[Records excerpted from a collection]
- Opening Delimiter -
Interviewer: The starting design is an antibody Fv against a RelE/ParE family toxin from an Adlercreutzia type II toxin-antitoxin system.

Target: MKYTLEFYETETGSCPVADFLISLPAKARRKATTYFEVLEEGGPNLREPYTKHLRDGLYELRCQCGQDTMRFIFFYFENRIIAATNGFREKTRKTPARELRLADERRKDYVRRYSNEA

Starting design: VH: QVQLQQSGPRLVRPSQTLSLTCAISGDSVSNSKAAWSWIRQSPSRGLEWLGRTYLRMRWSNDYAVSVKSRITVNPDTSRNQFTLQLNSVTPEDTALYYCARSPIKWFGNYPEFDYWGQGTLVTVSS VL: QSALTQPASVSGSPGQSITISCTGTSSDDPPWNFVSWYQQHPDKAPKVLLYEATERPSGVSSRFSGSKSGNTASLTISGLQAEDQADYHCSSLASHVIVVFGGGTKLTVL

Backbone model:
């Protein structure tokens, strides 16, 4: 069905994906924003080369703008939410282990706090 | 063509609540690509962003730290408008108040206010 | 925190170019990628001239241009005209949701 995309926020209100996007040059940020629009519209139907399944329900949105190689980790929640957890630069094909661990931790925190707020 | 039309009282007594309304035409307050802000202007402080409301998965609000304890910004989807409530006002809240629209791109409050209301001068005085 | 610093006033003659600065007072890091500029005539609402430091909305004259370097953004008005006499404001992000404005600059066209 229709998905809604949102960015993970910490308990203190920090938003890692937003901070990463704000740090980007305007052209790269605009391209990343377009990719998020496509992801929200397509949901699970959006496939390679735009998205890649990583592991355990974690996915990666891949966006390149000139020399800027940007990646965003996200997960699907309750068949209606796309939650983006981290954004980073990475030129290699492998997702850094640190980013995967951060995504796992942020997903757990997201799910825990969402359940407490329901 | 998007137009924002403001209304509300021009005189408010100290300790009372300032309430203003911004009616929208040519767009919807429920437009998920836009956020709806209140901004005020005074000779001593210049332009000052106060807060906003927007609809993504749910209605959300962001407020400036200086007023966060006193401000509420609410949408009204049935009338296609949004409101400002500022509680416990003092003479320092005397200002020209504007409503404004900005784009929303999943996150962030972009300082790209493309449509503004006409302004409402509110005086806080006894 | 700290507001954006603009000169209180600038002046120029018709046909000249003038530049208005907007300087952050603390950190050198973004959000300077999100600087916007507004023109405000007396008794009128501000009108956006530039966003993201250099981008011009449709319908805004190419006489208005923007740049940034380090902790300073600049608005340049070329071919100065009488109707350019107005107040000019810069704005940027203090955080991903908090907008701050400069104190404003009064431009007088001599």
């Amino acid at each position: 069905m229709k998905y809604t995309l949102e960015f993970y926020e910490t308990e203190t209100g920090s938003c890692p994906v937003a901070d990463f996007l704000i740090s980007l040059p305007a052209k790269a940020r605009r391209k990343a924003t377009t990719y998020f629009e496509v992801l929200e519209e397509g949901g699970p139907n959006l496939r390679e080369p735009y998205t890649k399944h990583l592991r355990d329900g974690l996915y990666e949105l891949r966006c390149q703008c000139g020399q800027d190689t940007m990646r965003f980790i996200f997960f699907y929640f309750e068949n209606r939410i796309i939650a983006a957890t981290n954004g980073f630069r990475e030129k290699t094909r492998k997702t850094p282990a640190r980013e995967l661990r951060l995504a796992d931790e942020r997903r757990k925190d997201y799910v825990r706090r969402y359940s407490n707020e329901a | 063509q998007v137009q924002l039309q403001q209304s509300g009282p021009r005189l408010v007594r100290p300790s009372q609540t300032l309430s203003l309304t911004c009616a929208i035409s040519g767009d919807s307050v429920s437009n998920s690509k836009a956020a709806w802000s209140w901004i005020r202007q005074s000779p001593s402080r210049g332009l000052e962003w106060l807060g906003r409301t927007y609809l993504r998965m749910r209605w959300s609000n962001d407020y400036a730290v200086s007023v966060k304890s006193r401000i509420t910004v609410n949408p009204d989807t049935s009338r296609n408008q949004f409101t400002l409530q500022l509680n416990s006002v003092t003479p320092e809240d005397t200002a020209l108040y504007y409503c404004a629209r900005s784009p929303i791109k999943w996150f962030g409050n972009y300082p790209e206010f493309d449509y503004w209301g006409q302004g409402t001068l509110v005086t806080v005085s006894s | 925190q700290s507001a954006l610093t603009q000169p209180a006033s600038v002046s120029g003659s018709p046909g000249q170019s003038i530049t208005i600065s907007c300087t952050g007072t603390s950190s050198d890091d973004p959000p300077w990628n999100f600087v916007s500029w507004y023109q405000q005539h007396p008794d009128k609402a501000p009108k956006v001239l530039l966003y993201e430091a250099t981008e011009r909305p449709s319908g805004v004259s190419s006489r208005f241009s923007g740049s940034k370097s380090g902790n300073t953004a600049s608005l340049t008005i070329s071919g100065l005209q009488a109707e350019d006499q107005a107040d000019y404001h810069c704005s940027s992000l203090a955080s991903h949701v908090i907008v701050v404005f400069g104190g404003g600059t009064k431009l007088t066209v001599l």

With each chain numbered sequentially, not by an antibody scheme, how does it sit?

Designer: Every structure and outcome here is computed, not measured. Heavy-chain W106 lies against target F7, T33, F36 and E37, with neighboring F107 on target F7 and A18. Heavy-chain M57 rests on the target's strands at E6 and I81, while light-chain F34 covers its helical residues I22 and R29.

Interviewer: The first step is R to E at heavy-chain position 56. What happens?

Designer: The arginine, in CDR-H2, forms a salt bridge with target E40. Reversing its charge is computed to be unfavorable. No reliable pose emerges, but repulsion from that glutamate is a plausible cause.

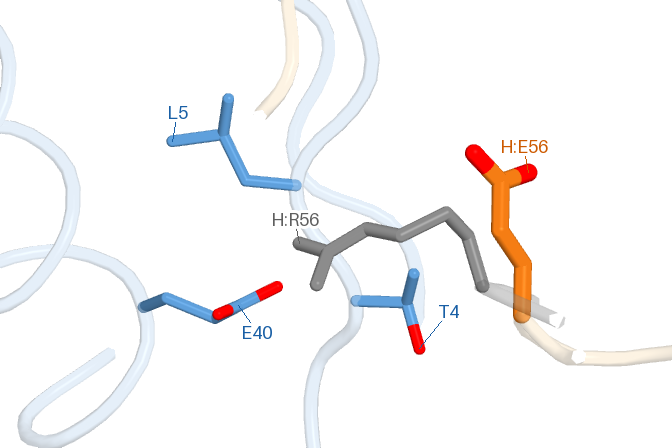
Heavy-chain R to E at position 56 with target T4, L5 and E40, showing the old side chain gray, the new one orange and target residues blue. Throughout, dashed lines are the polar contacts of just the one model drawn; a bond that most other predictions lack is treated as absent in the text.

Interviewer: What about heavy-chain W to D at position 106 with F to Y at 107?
- Closing Delimiter -
-- ASSIGNMENT --
Write the records above out again word for word, skipping each picture.

-- EXERCISE RESPONSE --
Interviewer: The starting design is an antibody Fv against a RelE/ParE family toxin from an Adlercreutzia type II toxin-antitoxin system.

Target: MKYTLEFYETETGSCPVADFLISLPAKARRKATTYFEVLEEGGPNLREPYTKHLRDGLYELRCQCGQDTMRFIFFYFENRIIAATNGFREKTRKTPARELRLADERRKDYVRRYSNEA

Starting design: VH: QVQLQQSGPRLVRPSQTLSLTCAISGDSVSNSKAAWSWIRQSPSRGLEWLGRTYLRMRWSNDYAVSVKSRITVNPDTSRNQFTLQLNSVTPEDTALYYCARSPIKWFGNYPEFDYWGQGTLVTVSS VL: QSALTQPASVSGSPGQSITISCTGTSSDDPPWNFVSWYQQHPDKAPKVLLYEATERPSGVSSRFSGSKSGNTASLTISGLQAEDQADYHCSSLASHVIVVFGGGTKLTVL

Backbone model:
């Protein structure tokens, strides 16, 4: 069905994906924003080369703008939410282990706090 | 063509609540690509962003730290408008108040206010 | 925190170019990628001239241009005209949701 995309926020209100996007040059940020629009519209139907399944329900949105190689980790929640957890630069094909661990931790925190707020 | 039309009282007594309304035409307050802000202007402080409301998965609000304890910004989807409530006002809240629209791109409050209301001068005085 | 610093006033003659600065007072890091500029005539609402430091909305004259370097953004008005006499404001992000404005600059066209 229709998905809604949102960015993970910490308990203190920090938003890692937003901070990463704000740090980007305007052209790269605009391209990343377009990719998020496509992801929200397509949901699970959006496939390679735009998205890649990583592991355990974690996915990666891949966006390149000139020399800027940007990646965003996200997960699907309750068949209606796309939650983006981290954004980073990475030129290699492998997702850094640190980013995967951060995504796992942020997903757990997201799910825990969402359940407490329901 | 998007137009924002403001209304509300021009005189408010100290300790009372300032309430203003911004009616929208040519767009919807429920437009998920836009956020709806209140901004005020005074000779001593210049332009000052106060807060906003927007609809993504749910209605959300962001407020400036200086007023966060006193401000509420609410949408009204049935009338296609949004409101400002500022509680416990003092003479320092005397200002020209504007409503404004900005784009929303999943996150962030972009300082790209493309449509503004006409302004409402509110005086806080006894 | 700290507001954006603009000169209180600038002046120029018709046909000249003038530049208005907007300087952050603390950190050198973004959000300077999100600087916007507004023109405000007396008794009128501000009108956006530039966003993201250099981008011009449709319908805004190419006489208005923007740049940034380090902790300073600049608005340049070329071919100065009488109707350019107005107040000019810069704005940027203090955080991903908090907008701050400069104190404003009064431009007088001599």
């Amino acid at each position: 069905m229709k998905y809604t995309l949102e960015f993970y926020e910490t308990e203190t209100g920090s938003c890692p994906v937003a901070d990463f996007l704000i740090s980007l040059p305007a052209k790269a940020r605009r391209k990343a924003t377009t990719y998020f629009e496509v992801l929200e519209e397509g949901g699970p139907n959006l496939r390679e080369p735009y998205t890649k399944h990583l592991r355990d329900g974690l996915y990666e949105l891949r966006c390149q703008c000139g020399q800027d190689t940007m990646r965003f980790i996200f997960f699907y929640f309750e068949n209606r939410i796309i939650a983006a957890t981290n954004g980073f630069r990475e030129k290699t094909r492998k997702t850094p282990a640190r980013e995967l661990r951060l995504a796992d931790e942020r997903r757990k925190d997201y799910v825990r706090r969402y359940s407490n707020e329901a | 063509q998007v137009q924002l039309q403001q209304s509300g009282p021009r005189l408010v007594r100290p300790s009372q609540t300032l309430s203003l309304t911004c009616a929208i035409s040519g767009d919807s307050v429920s437009n998920s690509k836009a956020a709806w802000s209140w901004i005020r202007q005074s000779p001593s402080r210049g332009l000052e962003w106060l807060g906003r409301t927007y609809l993504r998965m749910r209605w959300s609000n962001d407020y400036a730290v200086s007023v966060k304890s006193r401000i509420t910004v609410n949408p009204d989807t049935s009338r296609n408008q949004f409101t400002l409530q500022l509680n416990s006002v003092t003479p320092e809240d005397t200002a020209l108040y504007y409503c404004a629209r900005s784009p929303i791109k999943w996150f962030g409050n972009y300082p790209e206010f493309d449509y503004w209301g006409q302004g409402t001068l509110v005086t806080v005085s006894s | 925190q700290s507001a954006l610093t603009q000169p209180a006033s600038v002046s120029g003659s018709p046909g000249q170019s003038i530049t208005i600065s907007c300087t952050g007072t603390s950190s050198d890091d973004p959000p300077w990628n999100f600087v916007s500029w507004y023109q405000q005539h007396p008794d009128k609402a501000p009108k956006v001239l530039l966003y993201e430091a250099t981008e011009r909305p449709s319908g805004v004259s190419s006489r208005f241009s923007g740049s940034k370097s380090g902790n300073t953004a600049s608005l340049t008005i070329s071919g100065l005209q009488a109707e350019d006499q107005a107040d000019y404001h810069c704005s940027s992000l203090a955080s991903h949701v908090i907008v701050v404005f400069g104190g404003g600059t009064k431009l007088t066209v001599l």

With each chain numbered sequentially, not by an antibody scheme, how does it sit?

Designer: Every structure and outcome here is computed, not measured. Heavy-chain W106 lies against target F7, T33, F36 and E37, with neighboring F107 on target F7 and A18. Heavy-chain M57 rests on the target's strands at E6 and I81, while light-chain F34 covers its helical residues I22 and R29.

Interviewer: The first step is R to E at heavy-chain position 56. What happens?

Designer: The arginine, in CDR-H2, forms a salt bridge with target E40. Reversing its charge is computed to be unfavorable. No reliable pose emerges, but repulsion from that glutamate is a plausible cause.

Heavy-chain R to E at position 56 with target T4, L5 and E40, showing the old side chain gray, the new one orange and target residues blue. Throughout, dashed lines are the polar contacts of just the one model drawn; a bond that most other predictions lack is treated as absent in the text.

Interviewer: What about heavy-chain W to D at position 106 with F to Y at 107?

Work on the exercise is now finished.